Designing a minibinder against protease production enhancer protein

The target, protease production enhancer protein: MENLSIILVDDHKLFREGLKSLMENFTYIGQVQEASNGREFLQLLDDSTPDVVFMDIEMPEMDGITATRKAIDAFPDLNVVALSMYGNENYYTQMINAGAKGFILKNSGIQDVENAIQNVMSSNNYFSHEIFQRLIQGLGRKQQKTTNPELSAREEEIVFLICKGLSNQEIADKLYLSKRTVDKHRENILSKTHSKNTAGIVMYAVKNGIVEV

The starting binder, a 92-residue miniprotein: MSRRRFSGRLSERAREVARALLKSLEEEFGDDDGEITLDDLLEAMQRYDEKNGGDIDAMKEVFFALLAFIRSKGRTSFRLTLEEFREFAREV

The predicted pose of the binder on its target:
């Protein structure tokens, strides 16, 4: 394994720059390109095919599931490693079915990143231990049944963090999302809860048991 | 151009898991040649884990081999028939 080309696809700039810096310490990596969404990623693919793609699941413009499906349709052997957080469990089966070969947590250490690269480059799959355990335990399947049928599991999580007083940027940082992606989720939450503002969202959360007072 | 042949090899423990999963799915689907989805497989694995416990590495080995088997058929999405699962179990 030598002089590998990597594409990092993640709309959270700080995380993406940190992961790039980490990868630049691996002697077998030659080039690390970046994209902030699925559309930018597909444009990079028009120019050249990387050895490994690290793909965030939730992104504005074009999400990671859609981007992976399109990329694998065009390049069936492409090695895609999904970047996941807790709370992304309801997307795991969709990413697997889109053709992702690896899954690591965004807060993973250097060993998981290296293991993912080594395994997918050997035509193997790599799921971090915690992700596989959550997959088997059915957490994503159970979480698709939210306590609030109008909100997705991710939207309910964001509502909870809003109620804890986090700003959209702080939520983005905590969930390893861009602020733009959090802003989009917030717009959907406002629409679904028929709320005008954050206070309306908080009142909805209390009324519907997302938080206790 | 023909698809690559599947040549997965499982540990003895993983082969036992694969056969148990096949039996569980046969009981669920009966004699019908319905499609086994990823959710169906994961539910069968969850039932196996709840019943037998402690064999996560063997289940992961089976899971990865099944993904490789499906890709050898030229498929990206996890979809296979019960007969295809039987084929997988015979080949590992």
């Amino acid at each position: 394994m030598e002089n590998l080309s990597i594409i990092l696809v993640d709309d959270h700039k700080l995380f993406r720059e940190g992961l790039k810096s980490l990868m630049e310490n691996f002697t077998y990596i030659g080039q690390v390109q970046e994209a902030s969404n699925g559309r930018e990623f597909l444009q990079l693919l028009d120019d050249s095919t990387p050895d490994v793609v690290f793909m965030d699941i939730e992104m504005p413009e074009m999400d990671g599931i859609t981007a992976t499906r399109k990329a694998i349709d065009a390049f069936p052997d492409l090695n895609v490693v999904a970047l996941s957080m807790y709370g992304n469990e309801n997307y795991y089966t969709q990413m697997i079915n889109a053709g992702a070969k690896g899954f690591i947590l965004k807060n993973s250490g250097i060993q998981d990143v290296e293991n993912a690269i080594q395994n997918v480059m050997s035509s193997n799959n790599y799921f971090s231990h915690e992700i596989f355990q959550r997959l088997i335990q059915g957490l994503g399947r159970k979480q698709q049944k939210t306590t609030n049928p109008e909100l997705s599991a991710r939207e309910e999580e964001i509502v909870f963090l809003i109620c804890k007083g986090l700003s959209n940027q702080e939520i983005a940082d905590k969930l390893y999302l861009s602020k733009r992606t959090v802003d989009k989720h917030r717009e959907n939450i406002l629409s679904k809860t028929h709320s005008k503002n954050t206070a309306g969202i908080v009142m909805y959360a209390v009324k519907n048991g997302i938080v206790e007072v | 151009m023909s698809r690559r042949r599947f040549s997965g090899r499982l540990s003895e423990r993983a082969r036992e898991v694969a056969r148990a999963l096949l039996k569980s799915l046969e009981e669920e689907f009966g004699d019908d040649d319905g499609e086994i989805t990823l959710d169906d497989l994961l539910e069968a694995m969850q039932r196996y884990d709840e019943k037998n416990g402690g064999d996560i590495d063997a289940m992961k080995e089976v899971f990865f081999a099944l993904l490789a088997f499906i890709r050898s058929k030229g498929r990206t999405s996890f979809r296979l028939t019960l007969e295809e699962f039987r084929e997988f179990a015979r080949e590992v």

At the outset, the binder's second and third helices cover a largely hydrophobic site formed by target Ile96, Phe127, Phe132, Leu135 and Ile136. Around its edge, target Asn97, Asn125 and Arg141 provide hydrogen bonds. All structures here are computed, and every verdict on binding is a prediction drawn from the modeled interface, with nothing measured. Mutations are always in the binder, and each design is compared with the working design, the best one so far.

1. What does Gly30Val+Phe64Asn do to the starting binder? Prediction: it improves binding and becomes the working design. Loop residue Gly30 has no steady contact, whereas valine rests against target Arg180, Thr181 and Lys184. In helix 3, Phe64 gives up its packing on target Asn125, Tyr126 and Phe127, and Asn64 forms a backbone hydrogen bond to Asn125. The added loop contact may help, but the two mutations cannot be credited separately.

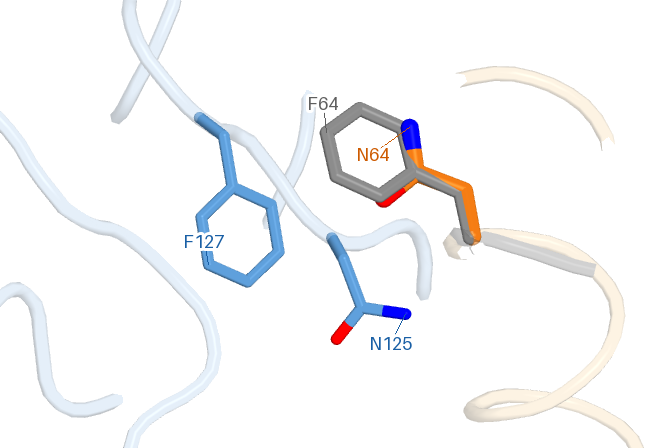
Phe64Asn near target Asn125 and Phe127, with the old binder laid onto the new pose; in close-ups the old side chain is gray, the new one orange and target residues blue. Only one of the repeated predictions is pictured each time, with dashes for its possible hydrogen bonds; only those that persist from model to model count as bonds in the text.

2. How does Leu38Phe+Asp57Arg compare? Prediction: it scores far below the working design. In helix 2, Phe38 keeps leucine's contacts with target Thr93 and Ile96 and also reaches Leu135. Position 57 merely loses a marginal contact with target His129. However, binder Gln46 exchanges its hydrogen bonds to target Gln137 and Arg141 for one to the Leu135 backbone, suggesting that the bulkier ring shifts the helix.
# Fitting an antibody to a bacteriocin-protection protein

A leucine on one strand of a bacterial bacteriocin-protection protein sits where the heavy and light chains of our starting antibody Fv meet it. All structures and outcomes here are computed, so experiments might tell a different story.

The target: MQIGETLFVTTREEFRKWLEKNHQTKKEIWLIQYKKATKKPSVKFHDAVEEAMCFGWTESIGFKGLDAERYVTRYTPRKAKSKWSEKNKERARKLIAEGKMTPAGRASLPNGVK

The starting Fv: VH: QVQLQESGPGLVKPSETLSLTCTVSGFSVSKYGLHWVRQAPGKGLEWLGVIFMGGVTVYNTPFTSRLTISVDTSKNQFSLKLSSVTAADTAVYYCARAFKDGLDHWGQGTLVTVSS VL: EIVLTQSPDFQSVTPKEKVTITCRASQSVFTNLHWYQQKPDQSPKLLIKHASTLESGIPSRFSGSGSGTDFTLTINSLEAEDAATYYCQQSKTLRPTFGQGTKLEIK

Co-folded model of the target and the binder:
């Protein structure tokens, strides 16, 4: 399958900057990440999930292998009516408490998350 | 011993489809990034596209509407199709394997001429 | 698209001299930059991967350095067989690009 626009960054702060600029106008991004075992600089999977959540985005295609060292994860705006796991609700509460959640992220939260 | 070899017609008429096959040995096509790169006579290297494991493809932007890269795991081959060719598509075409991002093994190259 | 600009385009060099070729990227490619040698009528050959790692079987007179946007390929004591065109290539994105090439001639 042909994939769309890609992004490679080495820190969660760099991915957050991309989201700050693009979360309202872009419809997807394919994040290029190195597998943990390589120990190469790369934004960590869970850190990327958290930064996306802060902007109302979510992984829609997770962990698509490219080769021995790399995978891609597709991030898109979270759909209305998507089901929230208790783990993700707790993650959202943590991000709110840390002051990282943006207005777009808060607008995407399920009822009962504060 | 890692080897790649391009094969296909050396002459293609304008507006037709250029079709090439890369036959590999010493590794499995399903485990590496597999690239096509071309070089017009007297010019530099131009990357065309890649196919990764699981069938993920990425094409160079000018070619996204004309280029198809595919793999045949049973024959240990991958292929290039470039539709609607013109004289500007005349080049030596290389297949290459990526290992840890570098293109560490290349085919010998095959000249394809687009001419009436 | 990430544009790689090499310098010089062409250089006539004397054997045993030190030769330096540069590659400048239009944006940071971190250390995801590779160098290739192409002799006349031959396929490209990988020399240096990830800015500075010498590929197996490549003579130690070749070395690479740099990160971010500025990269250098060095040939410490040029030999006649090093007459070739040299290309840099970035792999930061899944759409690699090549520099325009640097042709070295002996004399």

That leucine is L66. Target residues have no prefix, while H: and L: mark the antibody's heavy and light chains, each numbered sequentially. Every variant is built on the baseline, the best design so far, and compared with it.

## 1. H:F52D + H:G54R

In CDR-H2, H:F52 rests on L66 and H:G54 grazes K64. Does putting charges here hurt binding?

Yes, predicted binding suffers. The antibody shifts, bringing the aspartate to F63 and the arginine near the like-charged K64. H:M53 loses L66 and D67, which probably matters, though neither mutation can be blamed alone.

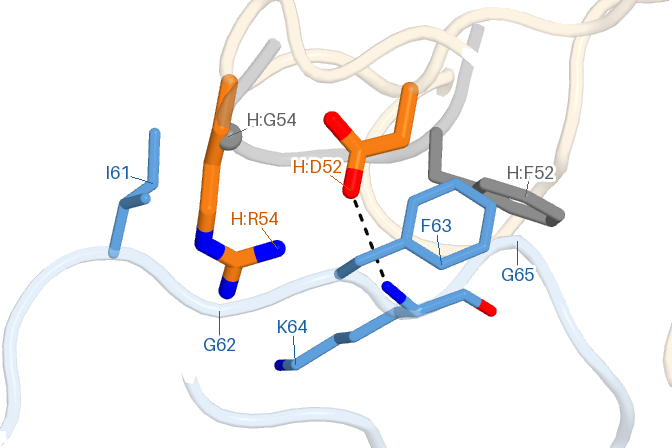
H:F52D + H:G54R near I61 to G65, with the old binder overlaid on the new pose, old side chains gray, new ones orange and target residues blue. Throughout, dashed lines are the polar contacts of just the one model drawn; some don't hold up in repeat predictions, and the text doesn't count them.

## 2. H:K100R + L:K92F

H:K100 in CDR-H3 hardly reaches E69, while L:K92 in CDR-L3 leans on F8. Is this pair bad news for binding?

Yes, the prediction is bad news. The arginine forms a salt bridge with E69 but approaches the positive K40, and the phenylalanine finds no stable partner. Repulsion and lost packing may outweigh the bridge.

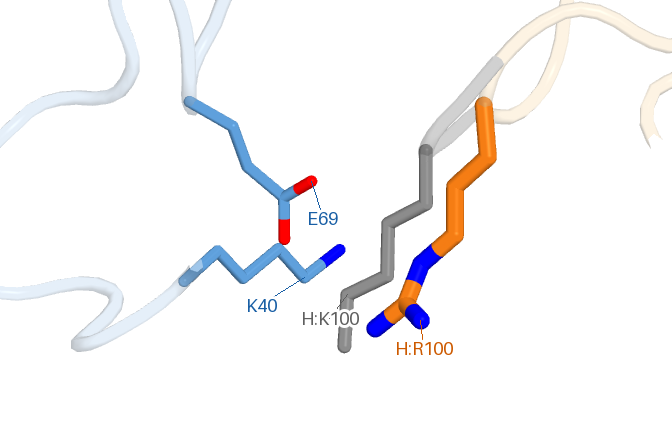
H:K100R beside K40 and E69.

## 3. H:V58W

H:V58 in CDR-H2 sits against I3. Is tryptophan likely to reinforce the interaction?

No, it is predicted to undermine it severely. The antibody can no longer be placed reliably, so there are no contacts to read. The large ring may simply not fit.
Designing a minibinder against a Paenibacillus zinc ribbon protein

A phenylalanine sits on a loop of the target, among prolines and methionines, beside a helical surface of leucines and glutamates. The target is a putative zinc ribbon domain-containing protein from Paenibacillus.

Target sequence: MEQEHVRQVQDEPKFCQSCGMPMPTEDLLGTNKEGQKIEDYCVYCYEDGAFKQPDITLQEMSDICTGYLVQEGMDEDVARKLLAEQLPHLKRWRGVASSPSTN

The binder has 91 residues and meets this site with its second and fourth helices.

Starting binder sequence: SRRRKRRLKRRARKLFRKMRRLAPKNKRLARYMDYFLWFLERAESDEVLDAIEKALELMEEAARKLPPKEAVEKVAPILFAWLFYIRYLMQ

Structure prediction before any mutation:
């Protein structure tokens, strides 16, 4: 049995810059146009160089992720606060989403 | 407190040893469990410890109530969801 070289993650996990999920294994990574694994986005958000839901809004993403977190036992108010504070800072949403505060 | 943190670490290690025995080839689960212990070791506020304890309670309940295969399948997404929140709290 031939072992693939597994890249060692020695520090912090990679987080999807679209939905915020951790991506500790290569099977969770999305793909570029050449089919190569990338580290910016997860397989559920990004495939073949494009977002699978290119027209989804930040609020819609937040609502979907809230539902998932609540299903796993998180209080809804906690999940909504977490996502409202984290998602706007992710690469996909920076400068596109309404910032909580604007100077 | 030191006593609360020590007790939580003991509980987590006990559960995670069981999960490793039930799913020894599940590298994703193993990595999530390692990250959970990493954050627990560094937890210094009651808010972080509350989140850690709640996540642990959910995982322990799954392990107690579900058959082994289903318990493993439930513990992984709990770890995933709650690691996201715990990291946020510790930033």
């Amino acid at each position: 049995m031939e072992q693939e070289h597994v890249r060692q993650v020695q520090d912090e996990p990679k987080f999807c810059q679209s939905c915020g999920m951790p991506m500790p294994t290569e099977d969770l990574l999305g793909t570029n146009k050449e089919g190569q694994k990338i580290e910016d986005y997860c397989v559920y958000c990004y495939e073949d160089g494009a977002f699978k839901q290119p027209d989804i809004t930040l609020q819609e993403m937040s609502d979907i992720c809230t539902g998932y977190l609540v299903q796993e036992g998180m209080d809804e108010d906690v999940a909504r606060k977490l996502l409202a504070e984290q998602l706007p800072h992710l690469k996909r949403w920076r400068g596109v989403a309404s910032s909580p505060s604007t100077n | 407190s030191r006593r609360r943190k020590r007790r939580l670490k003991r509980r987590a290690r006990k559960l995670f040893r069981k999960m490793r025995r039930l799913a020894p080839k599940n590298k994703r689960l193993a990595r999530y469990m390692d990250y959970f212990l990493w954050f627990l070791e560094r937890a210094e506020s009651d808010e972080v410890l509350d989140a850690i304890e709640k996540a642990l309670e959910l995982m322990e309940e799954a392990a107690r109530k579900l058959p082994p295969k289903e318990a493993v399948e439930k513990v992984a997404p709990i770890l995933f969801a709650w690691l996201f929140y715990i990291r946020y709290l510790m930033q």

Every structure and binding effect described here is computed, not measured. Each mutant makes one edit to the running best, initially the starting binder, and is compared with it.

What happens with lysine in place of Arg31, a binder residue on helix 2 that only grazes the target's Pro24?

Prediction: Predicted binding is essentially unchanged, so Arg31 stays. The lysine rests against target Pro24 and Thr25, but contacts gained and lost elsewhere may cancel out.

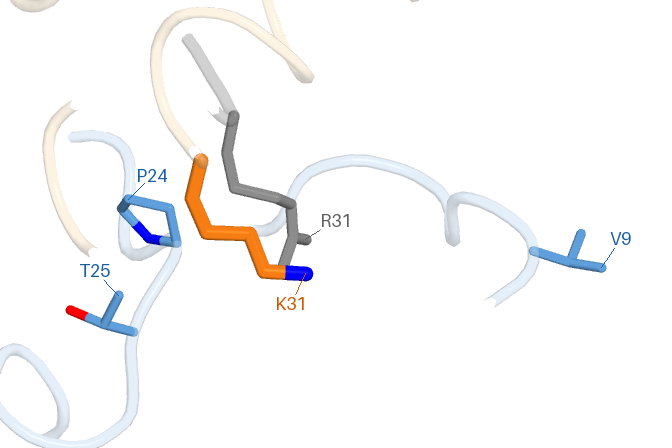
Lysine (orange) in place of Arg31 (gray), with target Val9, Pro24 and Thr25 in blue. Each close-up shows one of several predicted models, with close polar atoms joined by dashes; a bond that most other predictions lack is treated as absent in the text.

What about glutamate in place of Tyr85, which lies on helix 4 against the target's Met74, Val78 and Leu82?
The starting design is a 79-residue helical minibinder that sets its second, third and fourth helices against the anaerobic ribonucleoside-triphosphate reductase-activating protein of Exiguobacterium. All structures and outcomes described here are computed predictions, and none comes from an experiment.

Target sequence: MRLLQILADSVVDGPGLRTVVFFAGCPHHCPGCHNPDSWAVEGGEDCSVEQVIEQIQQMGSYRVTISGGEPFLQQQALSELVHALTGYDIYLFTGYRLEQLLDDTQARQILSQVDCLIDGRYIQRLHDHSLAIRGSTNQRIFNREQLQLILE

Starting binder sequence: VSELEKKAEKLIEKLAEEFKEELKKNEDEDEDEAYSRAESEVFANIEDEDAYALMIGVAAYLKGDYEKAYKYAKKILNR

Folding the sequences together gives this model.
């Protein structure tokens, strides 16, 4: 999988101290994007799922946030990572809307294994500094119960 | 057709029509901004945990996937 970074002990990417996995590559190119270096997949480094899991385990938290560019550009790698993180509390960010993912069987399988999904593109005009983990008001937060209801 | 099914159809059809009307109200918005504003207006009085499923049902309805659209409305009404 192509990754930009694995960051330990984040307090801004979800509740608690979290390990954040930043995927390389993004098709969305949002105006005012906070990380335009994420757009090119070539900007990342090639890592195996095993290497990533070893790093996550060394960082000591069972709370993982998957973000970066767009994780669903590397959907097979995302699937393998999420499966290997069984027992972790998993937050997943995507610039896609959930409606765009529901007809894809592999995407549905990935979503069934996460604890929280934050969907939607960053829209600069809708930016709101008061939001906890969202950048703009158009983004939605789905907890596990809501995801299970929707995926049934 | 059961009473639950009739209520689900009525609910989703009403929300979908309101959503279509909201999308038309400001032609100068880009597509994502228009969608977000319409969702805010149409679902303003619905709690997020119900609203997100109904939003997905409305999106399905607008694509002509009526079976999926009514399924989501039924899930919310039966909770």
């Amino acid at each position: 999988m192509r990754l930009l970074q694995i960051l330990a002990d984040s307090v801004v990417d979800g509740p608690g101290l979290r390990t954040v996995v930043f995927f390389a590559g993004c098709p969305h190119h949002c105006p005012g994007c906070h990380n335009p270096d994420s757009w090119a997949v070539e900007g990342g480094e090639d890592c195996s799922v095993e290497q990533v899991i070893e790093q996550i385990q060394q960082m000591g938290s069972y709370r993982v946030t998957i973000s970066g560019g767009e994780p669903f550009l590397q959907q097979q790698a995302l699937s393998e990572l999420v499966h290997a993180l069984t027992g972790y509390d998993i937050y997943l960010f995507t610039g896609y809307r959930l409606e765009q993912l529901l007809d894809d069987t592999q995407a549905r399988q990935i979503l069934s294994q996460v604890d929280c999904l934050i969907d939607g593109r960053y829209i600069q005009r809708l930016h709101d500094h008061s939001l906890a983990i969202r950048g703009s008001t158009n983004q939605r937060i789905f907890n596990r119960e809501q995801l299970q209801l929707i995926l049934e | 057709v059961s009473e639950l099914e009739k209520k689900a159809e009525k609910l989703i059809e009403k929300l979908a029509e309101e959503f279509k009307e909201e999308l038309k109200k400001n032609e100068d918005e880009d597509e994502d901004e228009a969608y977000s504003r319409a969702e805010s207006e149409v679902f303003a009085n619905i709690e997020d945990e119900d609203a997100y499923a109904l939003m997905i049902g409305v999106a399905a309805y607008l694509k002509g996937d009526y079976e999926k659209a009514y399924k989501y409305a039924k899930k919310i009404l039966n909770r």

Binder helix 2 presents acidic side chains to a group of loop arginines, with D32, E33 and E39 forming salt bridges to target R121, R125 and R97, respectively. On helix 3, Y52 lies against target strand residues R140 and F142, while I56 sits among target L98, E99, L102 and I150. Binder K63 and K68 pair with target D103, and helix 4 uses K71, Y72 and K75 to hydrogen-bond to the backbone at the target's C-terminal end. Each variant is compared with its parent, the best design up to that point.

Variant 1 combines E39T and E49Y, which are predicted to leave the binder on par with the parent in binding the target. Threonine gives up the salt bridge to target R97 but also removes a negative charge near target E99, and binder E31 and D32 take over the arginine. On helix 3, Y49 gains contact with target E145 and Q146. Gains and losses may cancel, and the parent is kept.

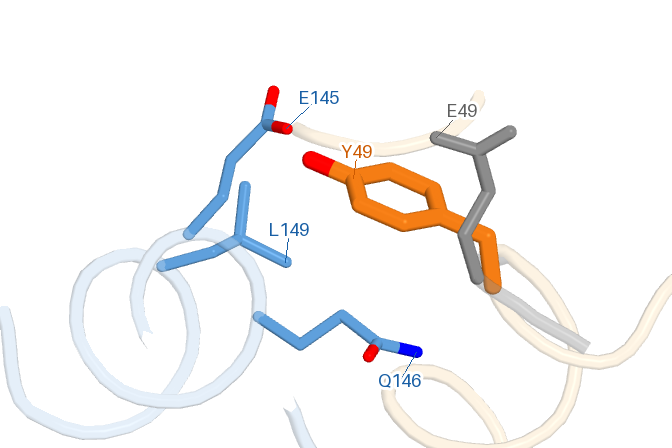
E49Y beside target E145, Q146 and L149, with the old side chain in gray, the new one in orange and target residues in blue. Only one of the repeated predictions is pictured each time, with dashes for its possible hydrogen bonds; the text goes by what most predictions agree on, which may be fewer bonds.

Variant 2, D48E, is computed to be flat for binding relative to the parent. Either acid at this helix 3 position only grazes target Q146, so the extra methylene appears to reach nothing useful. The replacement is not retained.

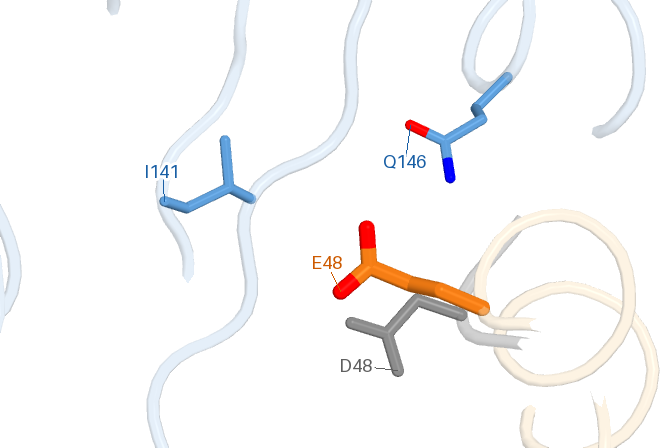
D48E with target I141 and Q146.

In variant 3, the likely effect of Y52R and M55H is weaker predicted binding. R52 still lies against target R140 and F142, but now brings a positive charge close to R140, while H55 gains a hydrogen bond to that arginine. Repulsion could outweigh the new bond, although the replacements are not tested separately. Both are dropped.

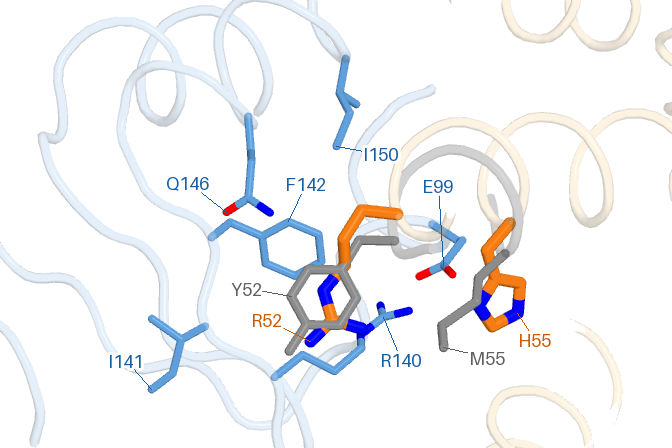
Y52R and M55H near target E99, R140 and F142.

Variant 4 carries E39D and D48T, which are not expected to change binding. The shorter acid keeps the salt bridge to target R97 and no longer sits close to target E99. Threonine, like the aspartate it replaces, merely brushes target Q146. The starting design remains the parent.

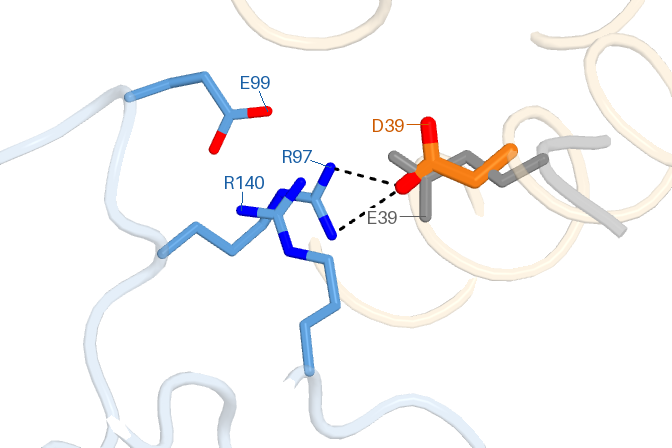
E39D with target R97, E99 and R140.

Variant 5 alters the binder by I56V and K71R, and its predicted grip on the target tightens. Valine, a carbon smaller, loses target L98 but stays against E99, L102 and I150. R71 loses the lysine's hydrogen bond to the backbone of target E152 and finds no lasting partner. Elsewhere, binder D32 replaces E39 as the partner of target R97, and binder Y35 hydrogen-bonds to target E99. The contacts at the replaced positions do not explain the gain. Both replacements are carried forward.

+--

What is needed: Among the entries above, the lines between the ones containing "## 1. H:F52D + H:G54R" and "Yes, predicted binding", inclusive, are to be transcribed exactly. No other line is to be given.

Answer to the exercise:
## 1. H:F52D + H:G54R

In CDR-H2, H:F52 rests on L66 and H:G54 grazes K64. Does putting charges here hurt binding?

Yes, predicted binding suffers. The antibody shifts, bringing the aspartate to F63 and the arginine near the like-charged K64. H:M53 loses L66 and D67, which probably matters, though neither mutation can be blamed alone.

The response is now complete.